There was a Emil Caleay was a professor of philosophy at Princeton seminary and he tells the story how he actually found faith. He was an agnostic, he went off to World War I. He was an agnostic, he didn’t really believe in God, he was into philosophy, he was kind of skeptical about the whole idea of religion. But during World War I he had an experience like a lot of other World War I people. He actually, one of his best friends was talking to him, right next to him, about his mother, died like that with a bullet in his chest. Later on, a bullet hit him too, he was in the hospital for a while and he realized, even though he was an agnostic and he still wasn’t sure if he believed in God, he realized that to really make sense of this world, in this life, he was going to need more help than just his skeptical philosophy.

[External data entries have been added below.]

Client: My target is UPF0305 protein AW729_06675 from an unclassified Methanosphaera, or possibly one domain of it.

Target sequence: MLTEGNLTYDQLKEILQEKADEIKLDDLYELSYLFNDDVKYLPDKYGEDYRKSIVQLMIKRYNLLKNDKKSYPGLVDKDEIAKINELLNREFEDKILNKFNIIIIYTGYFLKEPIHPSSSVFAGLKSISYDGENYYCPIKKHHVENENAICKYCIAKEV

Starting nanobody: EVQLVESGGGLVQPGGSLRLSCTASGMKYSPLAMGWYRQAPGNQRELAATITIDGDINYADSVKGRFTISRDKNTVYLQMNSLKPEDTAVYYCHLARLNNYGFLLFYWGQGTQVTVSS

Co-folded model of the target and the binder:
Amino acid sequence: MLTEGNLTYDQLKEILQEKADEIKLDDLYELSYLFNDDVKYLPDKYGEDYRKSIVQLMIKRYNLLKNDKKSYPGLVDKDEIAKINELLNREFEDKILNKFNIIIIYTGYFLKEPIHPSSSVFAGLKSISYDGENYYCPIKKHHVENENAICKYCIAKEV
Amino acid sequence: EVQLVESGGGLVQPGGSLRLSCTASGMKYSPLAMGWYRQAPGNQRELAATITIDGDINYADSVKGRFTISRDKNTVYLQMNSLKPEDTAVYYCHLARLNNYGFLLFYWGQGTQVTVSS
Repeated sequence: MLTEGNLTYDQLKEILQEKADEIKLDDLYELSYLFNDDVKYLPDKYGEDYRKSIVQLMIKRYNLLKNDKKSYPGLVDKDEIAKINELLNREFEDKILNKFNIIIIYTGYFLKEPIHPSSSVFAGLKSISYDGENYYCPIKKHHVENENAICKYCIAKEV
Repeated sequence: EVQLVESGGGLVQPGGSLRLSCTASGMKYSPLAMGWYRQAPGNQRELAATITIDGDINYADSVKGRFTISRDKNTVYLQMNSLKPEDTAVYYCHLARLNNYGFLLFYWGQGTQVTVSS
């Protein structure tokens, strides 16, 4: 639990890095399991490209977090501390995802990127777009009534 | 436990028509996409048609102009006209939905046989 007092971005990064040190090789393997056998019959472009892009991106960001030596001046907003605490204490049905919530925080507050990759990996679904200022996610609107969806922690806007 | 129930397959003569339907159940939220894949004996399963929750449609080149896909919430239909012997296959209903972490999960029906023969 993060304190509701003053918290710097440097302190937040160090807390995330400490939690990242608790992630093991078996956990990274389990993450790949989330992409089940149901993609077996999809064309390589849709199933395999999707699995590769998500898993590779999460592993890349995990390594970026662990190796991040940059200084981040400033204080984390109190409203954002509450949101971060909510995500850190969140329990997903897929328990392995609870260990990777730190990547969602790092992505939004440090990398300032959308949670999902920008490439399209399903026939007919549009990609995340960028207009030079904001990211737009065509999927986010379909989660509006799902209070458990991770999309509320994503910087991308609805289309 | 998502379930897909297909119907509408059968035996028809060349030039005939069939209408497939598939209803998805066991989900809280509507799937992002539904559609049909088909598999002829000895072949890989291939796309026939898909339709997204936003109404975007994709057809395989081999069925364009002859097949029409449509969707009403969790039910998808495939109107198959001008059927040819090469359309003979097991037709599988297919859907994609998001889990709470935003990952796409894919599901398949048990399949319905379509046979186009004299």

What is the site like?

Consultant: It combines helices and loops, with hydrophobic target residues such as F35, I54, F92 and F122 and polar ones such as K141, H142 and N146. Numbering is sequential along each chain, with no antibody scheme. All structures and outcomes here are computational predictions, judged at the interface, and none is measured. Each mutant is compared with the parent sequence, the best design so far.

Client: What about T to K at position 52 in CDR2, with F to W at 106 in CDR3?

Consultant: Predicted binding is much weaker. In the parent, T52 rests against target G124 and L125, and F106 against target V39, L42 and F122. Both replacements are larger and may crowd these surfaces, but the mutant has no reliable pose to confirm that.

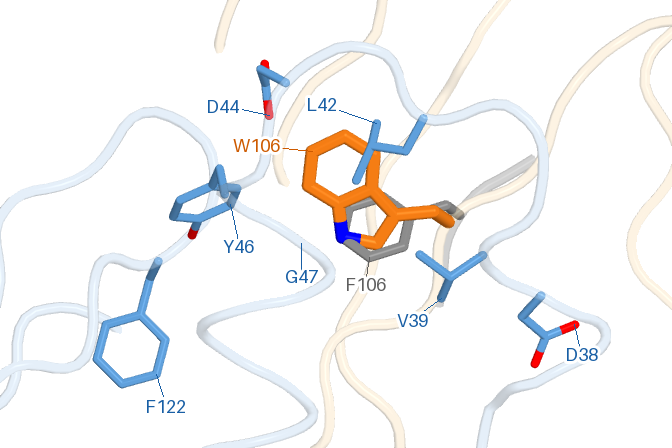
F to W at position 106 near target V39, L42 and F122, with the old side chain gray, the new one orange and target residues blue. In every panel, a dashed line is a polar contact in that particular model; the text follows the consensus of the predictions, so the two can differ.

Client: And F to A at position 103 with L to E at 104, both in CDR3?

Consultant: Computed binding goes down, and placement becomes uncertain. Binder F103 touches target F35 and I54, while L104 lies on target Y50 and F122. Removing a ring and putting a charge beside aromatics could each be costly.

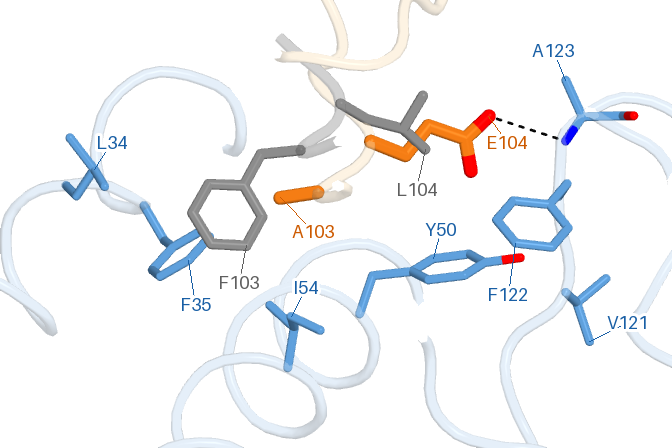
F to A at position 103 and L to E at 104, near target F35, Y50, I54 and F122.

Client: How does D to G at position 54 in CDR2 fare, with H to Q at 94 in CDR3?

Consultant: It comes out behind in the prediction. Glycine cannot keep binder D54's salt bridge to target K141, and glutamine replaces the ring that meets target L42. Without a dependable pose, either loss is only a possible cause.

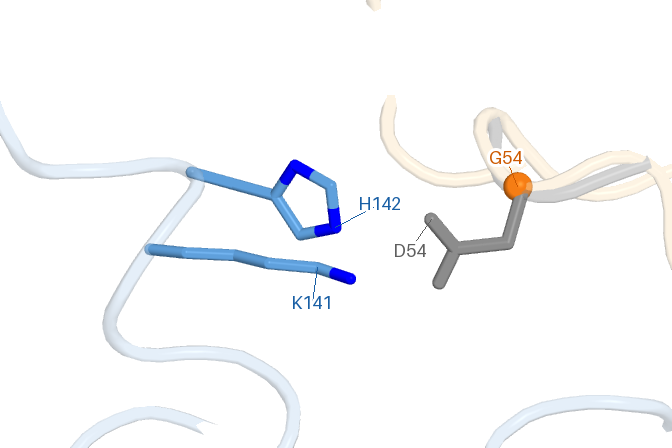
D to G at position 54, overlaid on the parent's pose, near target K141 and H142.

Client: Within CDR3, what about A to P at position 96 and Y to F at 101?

So he started reading poetry, he started reading books, he started reading things and every so often he would find a passage in this book or this writer or this author, that really seemed to make sense to him. And he said in his account, I began to long for a book that understood me, I began to long for a book that understood me. And he came up with an idea, he bought a leather-bound little dairy, blank. Every single time he read something that seemed to make sense to him and helped him, he was going to copy it down. And after about a year he hoped, that he would someday sit down and open it up and read page after page and I would finally have a book that made sense of my life, and made sense of the world, and gave me the joy I was looking for. After he worked on it for a year or two, one day he went out and sat under a tree and got his book out and as he read it for the first time he was deeply disappointed. He realized he had already changed and so some of the things that really hit him a year ago didn’t really hit him any more. He realized that he himself was a moving target, that any book he compiled or any book he wrote, would be sort of like a gun pointed here and then he would move. And he said I realized I was never, I was never going to find a book that understood me.
That very day, as he was sitting under the tree, his wife was out walking their little infant child and along the way had talked to a french Huguenot pastor who had given her a Bible in French. And they didn’t have a Bible in the house and she thought it would be a good idea, and brought it back. He saw it and he said, ‘give that to me’, and began reading the Gospels. He said, I read all night, almost all night, and I actually realized, as he was looking at the one the Gospel was written about, that here finally I had a book that’s alive, and a book that understands me. But its not just a book that understands me, he went into the Word of Lord to find the Lord of the Word, Jesus Christ, the true story of Jesus, that’s what the world needs, that’s what you need.